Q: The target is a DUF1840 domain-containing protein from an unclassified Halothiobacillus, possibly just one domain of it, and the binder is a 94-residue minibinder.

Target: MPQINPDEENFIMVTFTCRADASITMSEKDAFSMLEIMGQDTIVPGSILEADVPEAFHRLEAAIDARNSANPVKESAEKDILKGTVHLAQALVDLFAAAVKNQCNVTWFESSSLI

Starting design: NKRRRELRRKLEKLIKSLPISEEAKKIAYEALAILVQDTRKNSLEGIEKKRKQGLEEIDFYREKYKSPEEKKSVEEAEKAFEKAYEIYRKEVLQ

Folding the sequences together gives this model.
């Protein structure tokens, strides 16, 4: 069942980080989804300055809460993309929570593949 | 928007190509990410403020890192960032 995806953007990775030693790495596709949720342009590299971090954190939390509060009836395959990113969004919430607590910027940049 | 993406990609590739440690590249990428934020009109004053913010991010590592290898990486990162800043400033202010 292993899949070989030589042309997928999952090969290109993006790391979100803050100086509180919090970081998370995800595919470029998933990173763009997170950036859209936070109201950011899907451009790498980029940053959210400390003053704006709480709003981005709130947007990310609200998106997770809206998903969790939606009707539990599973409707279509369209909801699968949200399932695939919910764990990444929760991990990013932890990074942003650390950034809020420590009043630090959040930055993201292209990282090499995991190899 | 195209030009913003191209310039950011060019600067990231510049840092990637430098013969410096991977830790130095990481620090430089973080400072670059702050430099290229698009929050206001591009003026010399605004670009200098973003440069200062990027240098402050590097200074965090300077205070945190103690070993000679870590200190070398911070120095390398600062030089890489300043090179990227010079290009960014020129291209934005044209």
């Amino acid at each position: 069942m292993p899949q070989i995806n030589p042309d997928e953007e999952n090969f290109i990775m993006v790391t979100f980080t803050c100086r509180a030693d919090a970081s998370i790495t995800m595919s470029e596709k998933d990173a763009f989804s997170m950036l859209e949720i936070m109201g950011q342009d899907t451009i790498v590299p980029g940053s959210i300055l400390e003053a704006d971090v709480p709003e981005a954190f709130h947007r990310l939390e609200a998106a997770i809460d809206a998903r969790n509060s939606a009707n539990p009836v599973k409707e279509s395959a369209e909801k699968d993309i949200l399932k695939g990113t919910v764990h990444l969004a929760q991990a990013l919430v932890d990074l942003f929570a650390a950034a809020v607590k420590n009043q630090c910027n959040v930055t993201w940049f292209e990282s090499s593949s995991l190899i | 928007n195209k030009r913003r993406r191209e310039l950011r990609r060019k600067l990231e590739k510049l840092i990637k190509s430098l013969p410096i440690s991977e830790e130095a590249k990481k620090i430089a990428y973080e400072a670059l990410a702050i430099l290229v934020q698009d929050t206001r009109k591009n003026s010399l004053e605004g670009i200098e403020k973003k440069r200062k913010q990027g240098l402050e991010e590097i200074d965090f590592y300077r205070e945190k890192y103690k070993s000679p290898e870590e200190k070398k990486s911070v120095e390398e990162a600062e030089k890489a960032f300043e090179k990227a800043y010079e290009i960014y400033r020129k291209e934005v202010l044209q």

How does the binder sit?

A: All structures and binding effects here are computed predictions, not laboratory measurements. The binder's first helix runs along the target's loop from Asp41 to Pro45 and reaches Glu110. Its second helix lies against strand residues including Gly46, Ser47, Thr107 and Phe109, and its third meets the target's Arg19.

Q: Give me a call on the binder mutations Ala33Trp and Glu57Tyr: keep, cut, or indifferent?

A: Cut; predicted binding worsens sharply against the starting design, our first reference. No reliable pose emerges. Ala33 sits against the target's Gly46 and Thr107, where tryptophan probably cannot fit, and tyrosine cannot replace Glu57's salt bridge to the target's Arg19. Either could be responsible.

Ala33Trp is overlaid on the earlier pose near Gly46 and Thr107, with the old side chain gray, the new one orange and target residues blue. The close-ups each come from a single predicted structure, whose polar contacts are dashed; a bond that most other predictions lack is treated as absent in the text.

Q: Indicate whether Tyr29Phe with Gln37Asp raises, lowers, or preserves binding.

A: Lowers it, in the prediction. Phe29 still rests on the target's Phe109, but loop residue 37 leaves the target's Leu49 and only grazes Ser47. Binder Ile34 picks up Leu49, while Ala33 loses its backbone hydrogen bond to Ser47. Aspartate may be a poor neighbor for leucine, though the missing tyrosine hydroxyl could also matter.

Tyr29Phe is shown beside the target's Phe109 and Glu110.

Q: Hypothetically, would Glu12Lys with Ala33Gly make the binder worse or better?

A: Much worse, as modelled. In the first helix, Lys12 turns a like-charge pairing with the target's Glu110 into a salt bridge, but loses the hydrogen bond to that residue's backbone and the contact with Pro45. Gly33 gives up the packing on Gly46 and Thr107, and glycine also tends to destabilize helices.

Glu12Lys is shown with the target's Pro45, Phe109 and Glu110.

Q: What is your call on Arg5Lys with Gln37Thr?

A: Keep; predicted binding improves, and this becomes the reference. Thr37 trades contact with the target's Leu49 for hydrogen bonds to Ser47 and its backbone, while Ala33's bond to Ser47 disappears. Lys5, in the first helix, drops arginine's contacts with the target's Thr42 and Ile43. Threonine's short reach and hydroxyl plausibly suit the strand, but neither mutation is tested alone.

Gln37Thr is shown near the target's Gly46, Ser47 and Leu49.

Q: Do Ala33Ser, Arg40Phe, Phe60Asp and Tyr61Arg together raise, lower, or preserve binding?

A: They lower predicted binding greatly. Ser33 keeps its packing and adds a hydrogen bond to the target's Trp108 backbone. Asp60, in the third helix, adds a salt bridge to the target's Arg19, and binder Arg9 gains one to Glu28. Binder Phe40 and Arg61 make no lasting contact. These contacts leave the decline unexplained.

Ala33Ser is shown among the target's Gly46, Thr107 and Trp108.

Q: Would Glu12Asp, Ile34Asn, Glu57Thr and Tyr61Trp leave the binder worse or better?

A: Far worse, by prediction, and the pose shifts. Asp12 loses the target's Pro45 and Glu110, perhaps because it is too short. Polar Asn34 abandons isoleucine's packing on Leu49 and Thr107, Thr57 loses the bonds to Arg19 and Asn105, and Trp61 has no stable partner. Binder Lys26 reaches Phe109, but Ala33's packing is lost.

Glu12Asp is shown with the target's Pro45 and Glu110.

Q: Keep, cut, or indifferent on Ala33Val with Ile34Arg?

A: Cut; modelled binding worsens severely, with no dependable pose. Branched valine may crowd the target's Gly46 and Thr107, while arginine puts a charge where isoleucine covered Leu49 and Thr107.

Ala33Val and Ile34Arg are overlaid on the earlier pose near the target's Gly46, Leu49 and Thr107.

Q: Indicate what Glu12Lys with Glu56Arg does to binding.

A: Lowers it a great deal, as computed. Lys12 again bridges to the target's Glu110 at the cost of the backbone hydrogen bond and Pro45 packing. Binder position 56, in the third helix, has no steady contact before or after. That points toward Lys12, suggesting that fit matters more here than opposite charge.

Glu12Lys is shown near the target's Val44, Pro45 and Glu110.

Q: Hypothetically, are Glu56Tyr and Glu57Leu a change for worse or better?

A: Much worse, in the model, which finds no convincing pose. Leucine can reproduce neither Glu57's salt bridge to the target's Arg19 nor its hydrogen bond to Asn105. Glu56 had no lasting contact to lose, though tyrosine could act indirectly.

:::::

__ACTIVITY__
Output each line of the listing in which the string "indifferent" is found.

__PROBLEM SOLUTION__
Q: Give me a call on the binder mutations Ala33Trp and Glu57Tyr: keep, cut, or indifferent?
Q: Keep, cut, or indifferent on Ala33Val with Ile34Arg?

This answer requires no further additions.